Department of Health Sciences, University of York, Heslington, York, YO10 5DD, UK.
Centre for Behaviour Change, University College London, London, UK.
Addiction. 2021 Nov;116(11):2978-2994. doi: 10.1111/add.15452. Epub 2021 Mar 6.
Admission to a smoke-free setting presents a unique opportunity to encourage smokers to quit. However, risk of relapse post-discharge is high, and little is known about effective strategies to support smoking cessation following discharge. We aimed to identify interventions that maintain abstinence following a smoke-free stay and determine their effectiveness, as well as the probable effectiveness of behaviour change techniques (BCTs) used in these interventions.

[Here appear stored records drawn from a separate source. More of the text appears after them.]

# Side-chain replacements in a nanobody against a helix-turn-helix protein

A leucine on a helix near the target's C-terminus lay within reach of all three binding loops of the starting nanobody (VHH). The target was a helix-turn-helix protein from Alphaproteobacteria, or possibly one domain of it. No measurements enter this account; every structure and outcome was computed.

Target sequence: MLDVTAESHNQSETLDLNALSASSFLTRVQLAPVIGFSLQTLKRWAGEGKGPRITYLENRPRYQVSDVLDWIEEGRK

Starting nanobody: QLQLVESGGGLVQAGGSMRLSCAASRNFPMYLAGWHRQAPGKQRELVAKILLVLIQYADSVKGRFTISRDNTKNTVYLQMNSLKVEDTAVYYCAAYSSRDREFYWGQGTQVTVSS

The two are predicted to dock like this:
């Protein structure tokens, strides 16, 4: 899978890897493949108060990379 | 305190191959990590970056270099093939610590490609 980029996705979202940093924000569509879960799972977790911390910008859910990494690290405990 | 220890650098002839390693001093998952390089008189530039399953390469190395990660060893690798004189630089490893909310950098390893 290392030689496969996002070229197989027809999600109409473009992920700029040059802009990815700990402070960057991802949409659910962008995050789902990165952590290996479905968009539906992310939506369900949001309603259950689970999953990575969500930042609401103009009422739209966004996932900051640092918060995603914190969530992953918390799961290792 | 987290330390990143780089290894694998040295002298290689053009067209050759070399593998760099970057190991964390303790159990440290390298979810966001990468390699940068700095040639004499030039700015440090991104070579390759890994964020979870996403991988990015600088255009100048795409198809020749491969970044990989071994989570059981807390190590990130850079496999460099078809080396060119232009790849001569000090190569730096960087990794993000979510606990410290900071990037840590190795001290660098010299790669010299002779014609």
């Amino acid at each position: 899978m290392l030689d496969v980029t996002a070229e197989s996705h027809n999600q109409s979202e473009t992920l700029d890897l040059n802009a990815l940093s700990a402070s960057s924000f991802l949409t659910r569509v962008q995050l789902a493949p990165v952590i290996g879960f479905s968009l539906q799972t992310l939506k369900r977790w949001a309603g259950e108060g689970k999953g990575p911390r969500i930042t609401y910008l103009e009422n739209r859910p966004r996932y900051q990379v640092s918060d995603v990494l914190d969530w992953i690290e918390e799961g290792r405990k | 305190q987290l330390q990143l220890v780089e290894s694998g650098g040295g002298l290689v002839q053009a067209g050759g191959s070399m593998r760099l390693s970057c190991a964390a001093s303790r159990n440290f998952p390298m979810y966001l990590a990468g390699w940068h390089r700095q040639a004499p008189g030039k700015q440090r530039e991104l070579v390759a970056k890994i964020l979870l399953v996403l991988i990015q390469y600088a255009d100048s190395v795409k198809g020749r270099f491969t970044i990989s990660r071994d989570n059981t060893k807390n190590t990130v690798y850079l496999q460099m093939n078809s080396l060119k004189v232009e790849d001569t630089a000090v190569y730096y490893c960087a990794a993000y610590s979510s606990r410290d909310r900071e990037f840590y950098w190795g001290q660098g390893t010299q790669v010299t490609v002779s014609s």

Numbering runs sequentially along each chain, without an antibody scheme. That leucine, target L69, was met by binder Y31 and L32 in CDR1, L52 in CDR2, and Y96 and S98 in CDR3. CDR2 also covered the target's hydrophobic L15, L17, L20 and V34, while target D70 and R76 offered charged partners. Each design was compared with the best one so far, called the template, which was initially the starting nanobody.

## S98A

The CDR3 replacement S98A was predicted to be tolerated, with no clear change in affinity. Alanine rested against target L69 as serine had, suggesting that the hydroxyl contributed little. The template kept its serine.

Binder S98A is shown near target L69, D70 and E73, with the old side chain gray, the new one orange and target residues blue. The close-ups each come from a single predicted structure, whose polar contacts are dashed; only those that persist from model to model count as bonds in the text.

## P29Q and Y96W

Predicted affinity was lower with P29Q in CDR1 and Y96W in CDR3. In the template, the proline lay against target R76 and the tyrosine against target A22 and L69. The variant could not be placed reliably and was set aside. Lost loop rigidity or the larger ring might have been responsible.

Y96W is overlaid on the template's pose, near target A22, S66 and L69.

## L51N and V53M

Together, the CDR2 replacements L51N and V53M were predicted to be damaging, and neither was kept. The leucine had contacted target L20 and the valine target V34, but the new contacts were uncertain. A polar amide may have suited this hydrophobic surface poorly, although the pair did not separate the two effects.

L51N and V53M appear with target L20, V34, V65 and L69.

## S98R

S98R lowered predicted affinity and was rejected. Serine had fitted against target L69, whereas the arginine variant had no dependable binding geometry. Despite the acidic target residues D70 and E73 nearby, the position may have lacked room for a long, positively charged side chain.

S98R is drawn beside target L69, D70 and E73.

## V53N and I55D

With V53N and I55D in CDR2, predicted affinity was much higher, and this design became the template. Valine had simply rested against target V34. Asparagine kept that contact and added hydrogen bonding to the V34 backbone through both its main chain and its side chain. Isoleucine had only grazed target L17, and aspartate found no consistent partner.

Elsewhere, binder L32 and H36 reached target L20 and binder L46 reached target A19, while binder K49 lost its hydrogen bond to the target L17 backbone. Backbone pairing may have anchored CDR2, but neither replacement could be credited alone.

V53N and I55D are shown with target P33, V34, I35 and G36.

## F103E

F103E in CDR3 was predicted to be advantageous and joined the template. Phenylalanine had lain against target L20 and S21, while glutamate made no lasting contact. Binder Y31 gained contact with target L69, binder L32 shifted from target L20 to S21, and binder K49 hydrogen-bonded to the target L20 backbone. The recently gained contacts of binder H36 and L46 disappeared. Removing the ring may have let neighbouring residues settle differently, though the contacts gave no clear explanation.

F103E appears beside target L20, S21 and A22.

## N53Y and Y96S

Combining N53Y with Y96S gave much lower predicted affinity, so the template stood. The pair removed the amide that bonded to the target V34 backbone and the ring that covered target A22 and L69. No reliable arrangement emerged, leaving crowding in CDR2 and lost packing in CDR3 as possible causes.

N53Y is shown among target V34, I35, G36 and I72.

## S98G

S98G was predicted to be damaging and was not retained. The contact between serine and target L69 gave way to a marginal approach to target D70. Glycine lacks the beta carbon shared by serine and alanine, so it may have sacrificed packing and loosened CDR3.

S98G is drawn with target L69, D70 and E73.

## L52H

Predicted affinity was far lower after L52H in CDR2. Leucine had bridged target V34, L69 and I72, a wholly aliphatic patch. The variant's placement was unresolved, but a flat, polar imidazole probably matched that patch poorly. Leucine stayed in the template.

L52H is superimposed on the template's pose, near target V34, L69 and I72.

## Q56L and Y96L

Systematic review and meta-analyses of studies of adult smokers aged ≥ 18 years who were temporarily or fully abstinent from smoking to comply with institutional smoke-free policies. Institutions included prison, inpatient mental health, substance misuse or acute hospital settings. A Mantel-Haenszel random-effects meta-analysis of randomized controlled trials (RCTs) was conducted using biochemically verified abstinence (7-day point prevalence or continuous abstinence). BCTs were defined as 'promising' in terms of probable effectiveness (if BCT was present in two or more long-term effective interventions) and feasibility (if BCT was also delivered in ≥ 25% of all interventions).

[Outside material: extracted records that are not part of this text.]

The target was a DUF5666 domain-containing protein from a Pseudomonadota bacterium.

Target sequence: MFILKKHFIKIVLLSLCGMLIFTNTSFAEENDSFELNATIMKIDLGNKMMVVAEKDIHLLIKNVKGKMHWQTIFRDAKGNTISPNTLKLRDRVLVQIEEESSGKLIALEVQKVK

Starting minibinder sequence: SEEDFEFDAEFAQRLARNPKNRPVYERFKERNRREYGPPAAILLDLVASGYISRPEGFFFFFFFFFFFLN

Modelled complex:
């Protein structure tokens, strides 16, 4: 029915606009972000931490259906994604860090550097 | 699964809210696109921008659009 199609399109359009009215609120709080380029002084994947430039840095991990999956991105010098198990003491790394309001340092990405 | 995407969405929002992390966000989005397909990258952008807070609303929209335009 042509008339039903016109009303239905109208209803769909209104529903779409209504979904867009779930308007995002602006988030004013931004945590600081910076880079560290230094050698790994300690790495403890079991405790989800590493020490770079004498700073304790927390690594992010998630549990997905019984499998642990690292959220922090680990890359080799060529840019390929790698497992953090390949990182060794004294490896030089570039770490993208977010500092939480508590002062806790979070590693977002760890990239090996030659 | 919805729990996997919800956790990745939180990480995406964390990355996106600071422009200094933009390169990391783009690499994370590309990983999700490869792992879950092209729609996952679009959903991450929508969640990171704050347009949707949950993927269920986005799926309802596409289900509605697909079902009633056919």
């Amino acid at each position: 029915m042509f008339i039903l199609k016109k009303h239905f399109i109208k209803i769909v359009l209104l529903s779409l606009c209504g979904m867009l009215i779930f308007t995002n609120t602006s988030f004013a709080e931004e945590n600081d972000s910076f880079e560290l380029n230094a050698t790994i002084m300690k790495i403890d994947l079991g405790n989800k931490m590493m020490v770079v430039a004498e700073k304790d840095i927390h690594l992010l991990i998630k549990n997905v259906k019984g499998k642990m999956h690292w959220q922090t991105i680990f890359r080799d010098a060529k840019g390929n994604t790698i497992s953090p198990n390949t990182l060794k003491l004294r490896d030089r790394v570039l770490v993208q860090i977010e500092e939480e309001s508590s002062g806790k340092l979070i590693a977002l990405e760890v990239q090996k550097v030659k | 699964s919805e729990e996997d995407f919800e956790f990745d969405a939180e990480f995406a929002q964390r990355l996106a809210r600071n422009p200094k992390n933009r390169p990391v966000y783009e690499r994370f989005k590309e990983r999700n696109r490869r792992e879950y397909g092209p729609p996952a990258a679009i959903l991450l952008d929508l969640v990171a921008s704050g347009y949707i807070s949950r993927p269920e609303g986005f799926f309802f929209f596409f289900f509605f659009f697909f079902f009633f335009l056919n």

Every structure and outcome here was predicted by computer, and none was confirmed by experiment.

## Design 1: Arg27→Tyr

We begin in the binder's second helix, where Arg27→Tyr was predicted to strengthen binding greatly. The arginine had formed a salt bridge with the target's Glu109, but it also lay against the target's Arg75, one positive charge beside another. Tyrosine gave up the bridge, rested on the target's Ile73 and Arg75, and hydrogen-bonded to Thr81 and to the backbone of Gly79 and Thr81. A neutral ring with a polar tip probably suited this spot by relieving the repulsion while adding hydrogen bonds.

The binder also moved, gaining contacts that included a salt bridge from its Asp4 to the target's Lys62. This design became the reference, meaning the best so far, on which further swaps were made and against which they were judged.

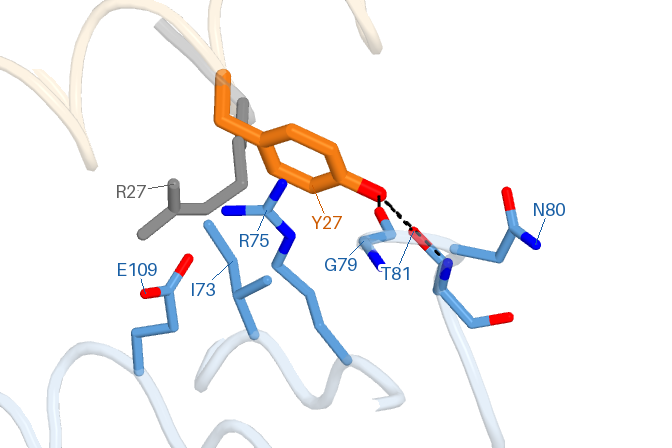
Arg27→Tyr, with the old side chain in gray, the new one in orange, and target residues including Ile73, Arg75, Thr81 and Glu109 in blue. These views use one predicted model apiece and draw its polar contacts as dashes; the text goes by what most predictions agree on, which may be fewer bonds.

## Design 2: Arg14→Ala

Thirty-seven studies (intervention n = 9041, control n = 6195) were included: 23 RCTs (intervention n = 6593, control n = 5801); three non-randomized trials (intervention n = 845, control n = 394) and 11 cohort studies (n = 1603). Meta-analysis of biochemically verified abstinence at longest follow-up (4 weeks-18 months) found an overall effect in favour of intervention [risk ratio (RR) = 1.27, 95% confidence interval (CI) = 1.08-1.49, I = 42%]. Nine BCTs (including 'pharmacological support', 'goal-setting (behaviour)' and 'social support') were characterized as 'promising' in terms of probable effectiveness and feasibility.
A systematic review and meta-analyses indicate that behavioural and pharmacological support is effective in maintaining smoking abstinence following a stay in a smoke-free institution. Several behaviour change techniques may help to maintain smoking abstinence up to 18 months post-discharge.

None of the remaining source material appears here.